(Dataset records)
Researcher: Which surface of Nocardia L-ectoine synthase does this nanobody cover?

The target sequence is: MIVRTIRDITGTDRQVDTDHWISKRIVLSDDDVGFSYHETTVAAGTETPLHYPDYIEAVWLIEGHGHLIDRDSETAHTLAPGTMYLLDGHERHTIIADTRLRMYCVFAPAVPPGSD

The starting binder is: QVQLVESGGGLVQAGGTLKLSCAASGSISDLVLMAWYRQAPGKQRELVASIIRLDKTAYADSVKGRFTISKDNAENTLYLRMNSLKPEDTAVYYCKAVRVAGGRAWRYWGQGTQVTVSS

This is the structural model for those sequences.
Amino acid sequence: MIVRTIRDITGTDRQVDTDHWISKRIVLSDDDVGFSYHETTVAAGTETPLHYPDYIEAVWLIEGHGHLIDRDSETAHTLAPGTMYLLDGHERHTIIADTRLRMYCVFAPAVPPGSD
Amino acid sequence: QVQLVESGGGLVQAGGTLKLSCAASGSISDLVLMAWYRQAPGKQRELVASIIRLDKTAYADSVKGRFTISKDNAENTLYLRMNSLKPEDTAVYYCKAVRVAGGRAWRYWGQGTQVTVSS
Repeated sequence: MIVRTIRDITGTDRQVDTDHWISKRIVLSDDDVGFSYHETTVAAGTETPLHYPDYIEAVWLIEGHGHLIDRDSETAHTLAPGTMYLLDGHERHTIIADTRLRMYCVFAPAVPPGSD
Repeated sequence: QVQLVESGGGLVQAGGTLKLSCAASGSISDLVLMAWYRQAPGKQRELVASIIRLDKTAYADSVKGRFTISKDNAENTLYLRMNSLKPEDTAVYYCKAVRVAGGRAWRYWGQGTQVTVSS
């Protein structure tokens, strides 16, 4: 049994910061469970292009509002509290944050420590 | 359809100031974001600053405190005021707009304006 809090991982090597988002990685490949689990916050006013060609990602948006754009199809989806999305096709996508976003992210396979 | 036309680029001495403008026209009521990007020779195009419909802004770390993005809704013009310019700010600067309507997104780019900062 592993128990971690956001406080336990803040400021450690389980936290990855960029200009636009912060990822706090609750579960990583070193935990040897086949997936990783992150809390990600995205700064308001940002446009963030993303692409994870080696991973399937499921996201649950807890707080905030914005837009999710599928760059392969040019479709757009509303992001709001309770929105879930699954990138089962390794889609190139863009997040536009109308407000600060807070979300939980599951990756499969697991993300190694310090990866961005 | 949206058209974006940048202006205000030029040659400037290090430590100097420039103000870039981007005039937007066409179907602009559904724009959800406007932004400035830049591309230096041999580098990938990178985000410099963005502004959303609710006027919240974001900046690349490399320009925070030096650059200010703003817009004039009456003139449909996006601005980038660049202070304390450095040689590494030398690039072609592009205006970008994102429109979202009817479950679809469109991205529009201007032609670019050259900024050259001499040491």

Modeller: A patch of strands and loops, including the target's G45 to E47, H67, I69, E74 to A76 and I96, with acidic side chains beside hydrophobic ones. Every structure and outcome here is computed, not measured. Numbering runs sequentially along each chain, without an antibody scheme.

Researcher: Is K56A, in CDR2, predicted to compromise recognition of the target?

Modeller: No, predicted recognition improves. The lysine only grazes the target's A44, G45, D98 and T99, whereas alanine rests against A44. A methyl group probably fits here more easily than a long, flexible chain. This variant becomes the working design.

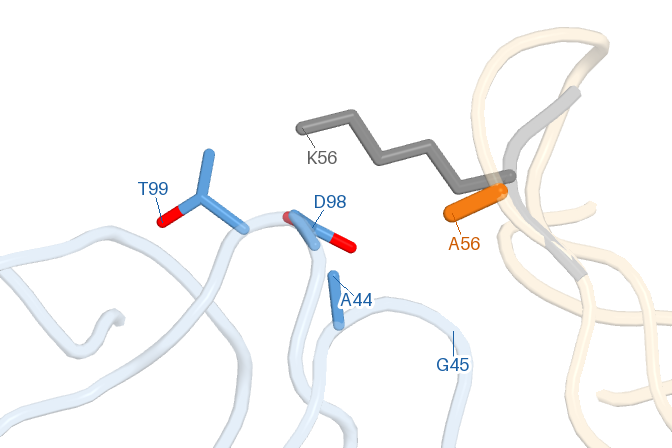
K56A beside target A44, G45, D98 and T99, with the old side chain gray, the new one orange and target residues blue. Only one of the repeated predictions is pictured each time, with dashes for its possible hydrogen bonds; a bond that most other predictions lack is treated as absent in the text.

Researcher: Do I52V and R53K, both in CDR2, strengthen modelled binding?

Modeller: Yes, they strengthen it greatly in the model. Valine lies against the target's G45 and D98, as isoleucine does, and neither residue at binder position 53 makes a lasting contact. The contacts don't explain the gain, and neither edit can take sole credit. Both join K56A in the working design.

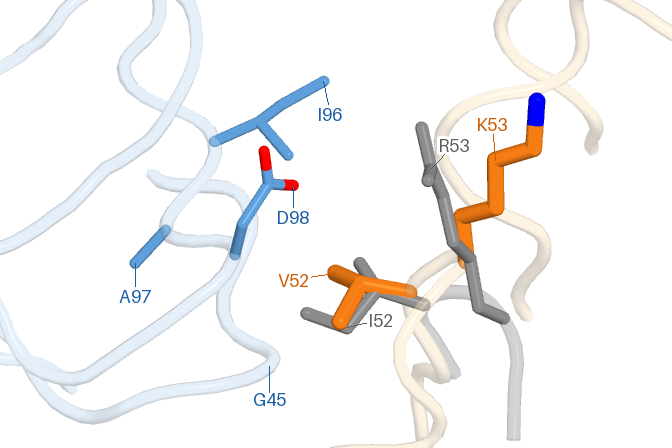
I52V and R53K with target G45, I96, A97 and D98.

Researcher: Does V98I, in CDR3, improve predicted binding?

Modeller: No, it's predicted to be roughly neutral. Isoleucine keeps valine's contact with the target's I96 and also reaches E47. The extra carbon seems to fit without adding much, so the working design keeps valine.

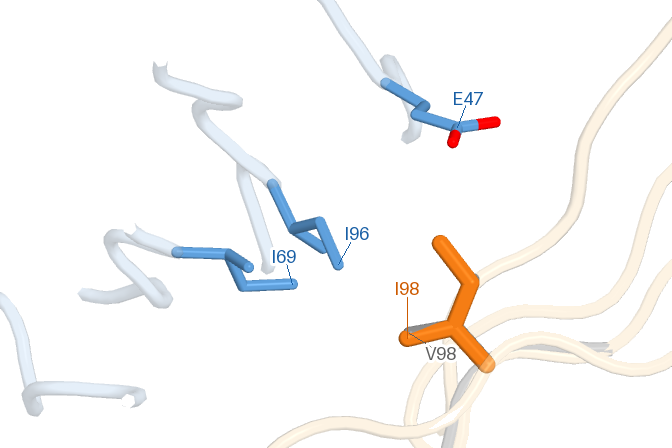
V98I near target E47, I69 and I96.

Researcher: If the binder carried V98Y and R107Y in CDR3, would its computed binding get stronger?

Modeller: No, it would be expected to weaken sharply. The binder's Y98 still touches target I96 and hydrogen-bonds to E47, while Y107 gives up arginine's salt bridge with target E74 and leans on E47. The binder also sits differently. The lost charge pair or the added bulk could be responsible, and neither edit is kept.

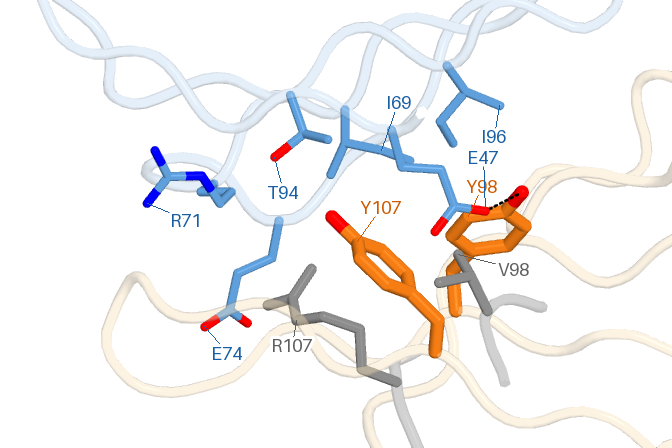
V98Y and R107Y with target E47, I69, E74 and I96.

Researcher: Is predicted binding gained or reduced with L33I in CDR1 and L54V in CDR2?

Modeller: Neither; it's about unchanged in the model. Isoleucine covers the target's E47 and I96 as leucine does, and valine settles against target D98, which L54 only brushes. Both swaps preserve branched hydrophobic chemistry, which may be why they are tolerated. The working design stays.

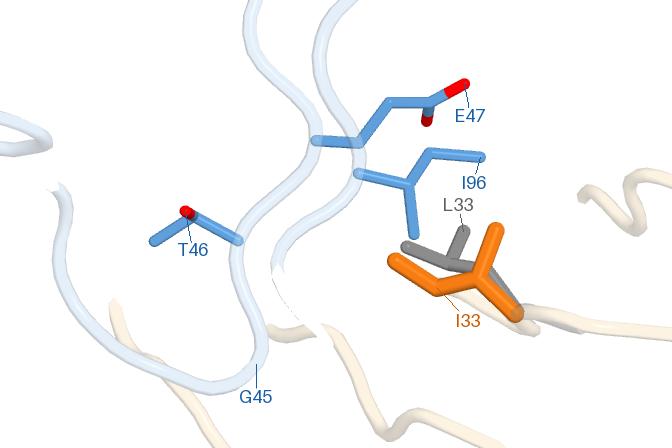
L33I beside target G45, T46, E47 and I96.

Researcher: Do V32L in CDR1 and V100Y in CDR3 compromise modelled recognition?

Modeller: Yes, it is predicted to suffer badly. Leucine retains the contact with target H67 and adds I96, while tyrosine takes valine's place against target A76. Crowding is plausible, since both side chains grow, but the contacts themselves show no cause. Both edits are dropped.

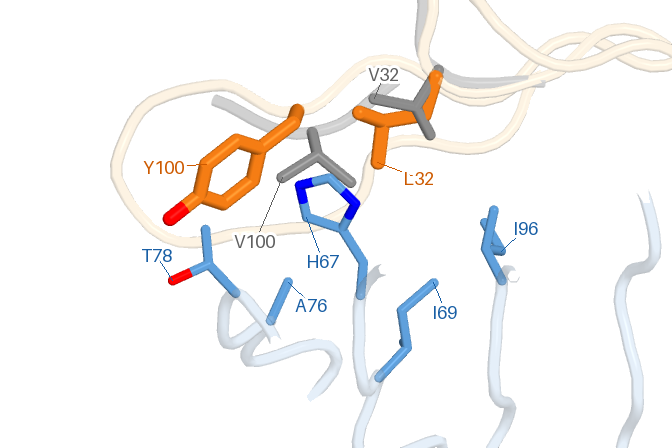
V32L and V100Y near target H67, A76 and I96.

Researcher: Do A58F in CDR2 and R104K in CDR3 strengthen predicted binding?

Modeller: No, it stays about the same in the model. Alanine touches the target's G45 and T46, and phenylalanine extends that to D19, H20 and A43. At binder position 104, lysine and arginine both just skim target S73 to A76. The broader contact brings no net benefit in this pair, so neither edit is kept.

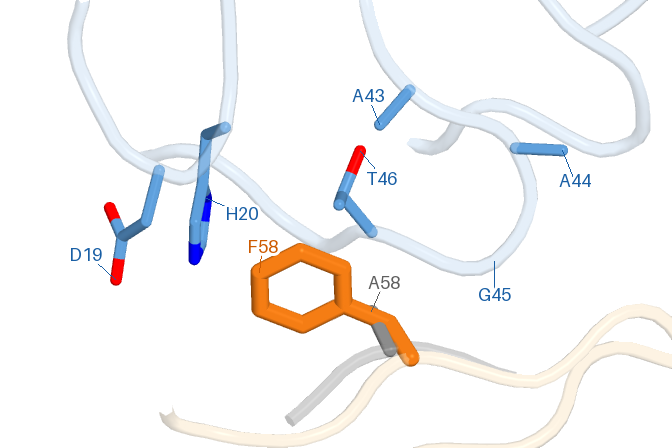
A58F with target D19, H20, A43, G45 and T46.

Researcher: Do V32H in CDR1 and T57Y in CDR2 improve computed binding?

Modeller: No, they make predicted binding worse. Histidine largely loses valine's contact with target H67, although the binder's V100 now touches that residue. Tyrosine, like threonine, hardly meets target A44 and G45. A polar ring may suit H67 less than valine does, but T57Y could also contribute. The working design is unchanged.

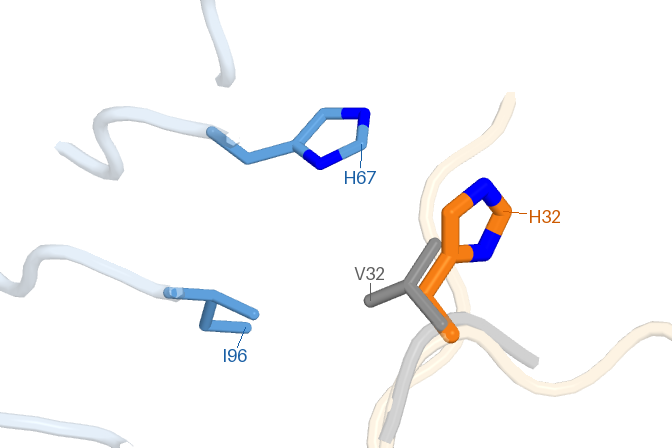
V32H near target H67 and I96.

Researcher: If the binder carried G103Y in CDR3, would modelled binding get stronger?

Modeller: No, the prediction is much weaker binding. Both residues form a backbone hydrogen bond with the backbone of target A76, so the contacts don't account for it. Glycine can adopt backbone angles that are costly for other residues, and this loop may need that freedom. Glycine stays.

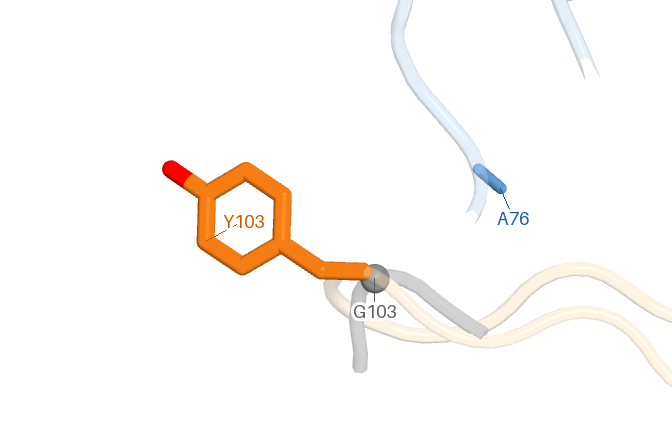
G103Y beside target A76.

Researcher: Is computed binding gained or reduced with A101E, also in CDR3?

* **Exercise details**:
Without including any images, output the data exactly as given.

* **Response to this exercise**:
Researcher: Which surface of Nocardia L-ectoine synthase does this nanobody cover?

The target sequence is: MIVRTIRDITGTDRQVDTDHWISKRIVLSDDDVGFSYHETTVAAGTETPLHYPDYIEAVWLIEGHGHLIDRDSETAHTLAPGTMYLLDGHERHTIIADTRLRMYCVFAPAVPPGSD

The starting binder is: QVQLVESGGGLVQAGGTLKLSCAASGSISDLVLMAWYRQAPGKQRELVASIIRLDKTAYADSVKGRFTISKDNAENTLYLRMNSLKPEDTAVYYCKAVRVAGGRAWRYWGQGTQVTVSS

This is the structural model for those sequences.
Amino acid sequence: MIVRTIRDITGTDRQVDTDHWISKRIVLSDDDVGFSYHETTVAAGTETPLHYPDYIEAVWLIEGHGHLIDRDSETAHTLAPGTMYLLDGHERHTIIADTRLRMYCVFAPAVPPGSD
Amino acid sequence: QVQLVESGGGLVQAGGTLKLSCAASGSISDLVLMAWYRQAPGKQRELVASIIRLDKTAYADSVKGRFTISKDNAENTLYLRMNSLKPEDTAVYYCKAVRVAGGRAWRYWGQGTQVTVSS
Repeated sequence: MIVRTIRDITGTDRQVDTDHWISKRIVLSDDDVGFSYHETTVAAGTETPLHYPDYIEAVWLIEGHGHLIDRDSETAHTLAPGTMYLLDGHERHTIIADTRLRMYCVFAPAVPPGSD
Repeated sequence: QVQLVESGGGLVQAGGTLKLSCAASGSISDLVLMAWYRQAPGKQRELVASIIRLDKTAYADSVKGRFTISKDNAENTLYLRMNSLKPEDTAVYYCKAVRVAGGRAWRYWGQGTQVTVSS
């Protein structure tokens, strides 16, 4: 049994910061469970292009509002509290944050420590 | 359809100031974001600053405190005021707009304006 809090991982090597988002990685490949689990916050006013060609990602948006754009199809989806999305096709996508976003992210396979 | 036309680029001495403008026209009521990007020779195009419909802004770390993005809704013009310019700010600067309507997104780019900062 592993128990971690956001406080336990803040400021450690389980936290990855960029200009636009912060990822706090609750579960990583070193935990040897086949997936990783992150809390990600995205700064308001940002446009963030993303692409994870080696991973399937499921996201649950807890707080905030914005837009999710599928760059392969040019479709757009509303992001709001309770929105879930699954990138089962390794889609190139863009997040536009109308407000600060807070979300939980599951990756499969697991993300190694310090990866961005 | 949206058209974006940048202006205000030029040659400037290090430590100097420039103000870039981007005039937007066409179907602009559904724009959800406007932004400035830049591309230096041999580098990938990178985000410099963005502004959303609710006027919240974001900046690349490399320009925070030096650059200010703003817009004039009456003139449909996006601005980038660049202070304390450095040689590494030398690039072609592009205006970008994102429109979202009817479950679809469109991205529009201007032609670019050259900024050259001499040491």

Modeller: A patch of strands and loops, including the target's G45 to E47, H67, I69, E74 to A76 and I96, with acidic side chains beside hydrophobic ones. Every structure and outcome here is computed, not measured. Numbering runs sequentially along each chain, without an antibody scheme.

Researcher: Is K56A, in CDR2, predicted to compromise recognition of the target?

Modeller: No, predicted recognition improves. The lysine only grazes the target's A44, G45, D98 and T99, whereas alanine rests against A44. A methyl group probably fits here more easily than a long, flexible chain. This variant becomes the working design.

K56A beside target A44, G45, D98 and T99, with the old side chain gray, the new one orange and target residues blue. Only one of the repeated predictions is pictured each time, with dashes for its possible hydrogen bonds; a bond that most other predictions lack is treated as absent in the text.

Researcher: Do I52V and R53K, both in CDR2, strengthen modelled binding?

Modeller: Yes, they strengthen it greatly in the model. Valine lies against the target's G45 and D98, as isoleucine does, and neither residue at binder position 53 makes a lasting contact. The contacts don't explain the gain, and neither edit can take sole credit. Both join K56A in the working design.

I52V and R53K with target G45, I96, A97 and D98.

Researcher: Does V98I, in CDR3, improve predicted binding?

Modeller: No, it's predicted to be roughly neutral. Isoleucine keeps valine's contact with the target's I96 and also reaches E47. The extra carbon seems to fit without adding much, so the working design keeps valine.

V98I near target E47, I69 and I96.

Researcher: If the binder carried V98Y and R107Y in CDR3, would its computed binding get stronger?

Modeller: No, it would be expected to weaken sharply. The binder's Y98 still touches target I96 and hydrogen-bonds to E47, while Y107 gives up arginine's salt bridge with target E74 and leans on E47. The binder also sits differently. The lost charge pair or the added bulk could be responsible, and neither edit is kept.

V98Y and R107Y with target E47, I69, E74 and I96.

Researcher: Is predicted binding gained or reduced with L33I in CDR1 and L54V in CDR2?

Modeller: Neither; it's about unchanged in the model. Isoleucine covers the target's E47 and I96 as leucine does, and valine settles against target D98, which L54 only brushes. Both swaps preserve branched hydrophobic chemistry, which may be why they are tolerated. The working design stays.

L33I beside target G45, T46, E47 and I96.

Researcher: Do V32L in CDR1 and V100Y in CDR3 compromise modelled recognition?

Modeller: Yes, it is predicted to suffer badly. Leucine retains the contact with target H67 and adds I96, while tyrosine takes valine's place against target A76. Crowding is plausible, since both side chains grow, but the contacts themselves show no cause. Both edits are dropped.

V32L and V100Y near target H67, A76 and I96.

Researcher: Do A58F in CDR2 and R104K in CDR3 strengthen predicted binding?

Modeller: No, it stays about the same in the model. Alanine touches the target's G45 and T46, and phenylalanine extends that to D19, H20 and A43. At binder position 104, lysine and arginine both just skim target S73 to A76. The broader contact brings no net benefit in this pair, so neither edit is kept.

A58F with target D19, H20, A43, G45 and T46.

Researcher: Do V32H in CDR1 and T57Y in CDR2 improve computed binding?

Modeller: No, they make predicted binding worse. Histidine largely loses valine's contact with target H67, although the binder's V100 now touches that residue. Tyrosine, like threonine, hardly meets target A44 and G45. A polar ring may suit H67 less than valine does, but T57Y could also contribute. The working design is unchanged.

V32H near target H67 and I96.

Researcher: If the binder carried G103Y in CDR3, would modelled binding get stronger?

Modeller: No, the prediction is much weaker binding. Both residues form a backbone hydrogen bond with the backbone of target A76, so the contacts don't account for it. Glycine can adopt backbone angles that are costly for other residues, and this loop may need that freedom. Glycine stays.

G103Y beside target A76.

Researcher: Is computed binding gained or reduced with A101E, also in CDR3?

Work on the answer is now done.